Conversely, seronegative pigs could be a neglected risk regarding foodborne infections in humans (Dzierzon et al. 2020) and cross-contamination in the pork production chain. Therefore, in order to reduce HEV cross-contamination during slaughter and consequently human cases, we recommend logistic slaughter as an intervention measure at slaughter level with an early and separate slaughter of serologically HEV negative herds.

As proven in our previous study (Dzierzon et al. 2020), serological tests for the detection of HEV antibodies in pigs shortly before slaughter have a reliable predictive power on the occurrence of HEV RNA in pork liver, and therefore can be used to create herd profiles regarding HEV risk assessment. Through statistical analysis, the present study demonstrates that an increasing ELISA OD value significantly leads to an increased risk of detecting HEV RNA in the corresponding porcine liver and hence to an increased risk of transferring HEV to humans.

The infectivity of HEV could not be evaluated in the present as well as in other studies due to the fact that simple laboratory methods are lacking and that infection trials with cell cultures are highly sophisticated methods (Cook et al. 2017). Therefore, the survival period of HEV in the slaughter environment, in porcine blood as well as in porcine liver tissue, post-evisceration, is currently unknown. A few studies indicate that HEV shows a high stability to environmental conditions and room temperatures (Schielke et al. 2011; Johne et al. 2016; Baez et al. 2017).

The major potential limitation of this study is the examination of HEV cross-contamination on the liver surface by using superficial layer samples.
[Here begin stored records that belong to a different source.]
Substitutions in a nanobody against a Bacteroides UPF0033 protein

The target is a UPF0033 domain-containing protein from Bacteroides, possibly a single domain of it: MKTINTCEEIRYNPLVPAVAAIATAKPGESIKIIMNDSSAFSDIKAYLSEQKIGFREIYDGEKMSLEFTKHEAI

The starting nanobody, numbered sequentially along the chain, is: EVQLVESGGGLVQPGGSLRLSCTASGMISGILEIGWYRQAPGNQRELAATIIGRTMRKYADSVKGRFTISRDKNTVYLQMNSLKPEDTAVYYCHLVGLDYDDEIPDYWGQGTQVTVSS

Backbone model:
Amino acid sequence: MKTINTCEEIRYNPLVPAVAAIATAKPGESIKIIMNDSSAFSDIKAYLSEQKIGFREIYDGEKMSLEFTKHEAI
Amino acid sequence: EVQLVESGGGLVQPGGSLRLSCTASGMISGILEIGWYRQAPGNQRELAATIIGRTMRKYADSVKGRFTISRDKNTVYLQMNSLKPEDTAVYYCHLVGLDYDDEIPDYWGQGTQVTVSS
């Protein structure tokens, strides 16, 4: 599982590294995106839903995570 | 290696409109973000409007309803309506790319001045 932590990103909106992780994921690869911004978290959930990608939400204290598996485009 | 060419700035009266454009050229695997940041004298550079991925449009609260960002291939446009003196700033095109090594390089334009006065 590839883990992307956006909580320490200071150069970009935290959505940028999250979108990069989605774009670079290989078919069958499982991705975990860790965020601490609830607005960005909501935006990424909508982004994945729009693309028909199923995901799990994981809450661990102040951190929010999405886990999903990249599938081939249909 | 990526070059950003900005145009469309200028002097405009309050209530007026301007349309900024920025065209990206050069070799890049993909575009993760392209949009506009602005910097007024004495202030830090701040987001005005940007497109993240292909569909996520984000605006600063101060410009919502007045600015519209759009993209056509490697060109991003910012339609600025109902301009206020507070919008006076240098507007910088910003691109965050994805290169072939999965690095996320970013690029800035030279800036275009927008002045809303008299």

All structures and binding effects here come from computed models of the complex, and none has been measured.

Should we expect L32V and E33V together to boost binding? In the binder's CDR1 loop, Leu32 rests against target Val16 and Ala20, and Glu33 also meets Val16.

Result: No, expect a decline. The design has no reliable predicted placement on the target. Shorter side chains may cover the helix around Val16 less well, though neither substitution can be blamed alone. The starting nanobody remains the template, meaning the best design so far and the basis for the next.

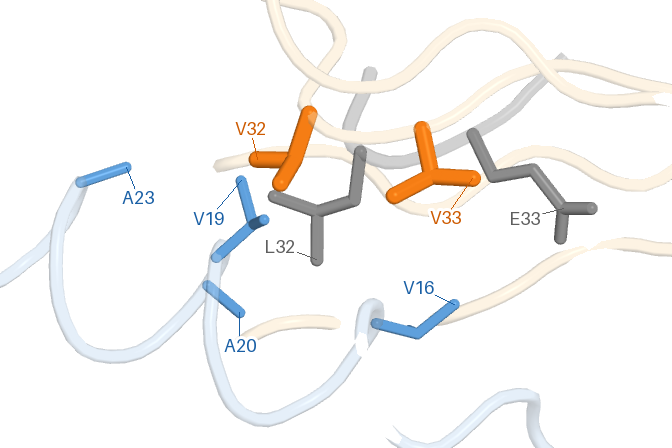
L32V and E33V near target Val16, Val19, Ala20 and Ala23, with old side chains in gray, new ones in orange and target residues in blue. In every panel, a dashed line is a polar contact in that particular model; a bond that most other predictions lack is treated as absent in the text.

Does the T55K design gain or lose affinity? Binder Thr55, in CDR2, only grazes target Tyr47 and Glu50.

The reason for choosing surface tissue instead of surface swabs was the goal to achieve optimal comparability of the results with the liver parenchyma (Dzierzon et al. 2020), by using comparable samples and laboratory methods. However, the question arises whether material from the liver parenchyma was accidentally included in the examination of the corresponding surface, thus falsifying the results. However, an initially HEV negative liver with detectable HEV RNA on the surface indicates a HEV cross-contamination. Furthermore, porcine livers, initially evaluated as HEV RNA positive but with no detectable HEV RNA on the corresponding surface (16.3%) also reinforce the method of sample collection and the quality of the present data.

The detected HEV isolates have not been further characterized, as they are intended to provide a scientific basis to further investigations of the potential HEV cross-contamination. Further studies are urgently needed to develop and analyze intervention measures in the field of slaughter hygiene to protect e.g. professional groups such as veterinarians and abattoir employees who are exposed to an increased risk of HEV infection (Hoan et al. 2019; Huang et al. 2019). Additionally, consumer education regarding food safety and good kitchen hygiene practices needs to be pursued and highly prioritized. If HEV RNA is present on the liver surface due to (cross-) contamination, HEV can be transferred to raw edible food during preparation.

5 Conclusion

The present study demonstrates that HEV cross-contamination in an industrial German abattoir can be associated with joint storage of porcine livers in one Euro meat container. This storing practice is common in German abattoirs until further processing or marketing of livers. Therefore, both workers in the food production industry and consumers should be aware of the potential hazard of an HEV infection by HEV positive livers as well as by HEV negative livers superficially contaminated with HEV. More intervention programs and food safety education focused on the risk of HEV cross-contamination in abattoirs, processing plants and consumers´ kitchens are needed to prevent HEV infections in humans. In addition, logistic slaughter as well as raw product steering based on serological HEV herd profiles could represent essential intervention measures to reduce the food-borne infection caused by HEV.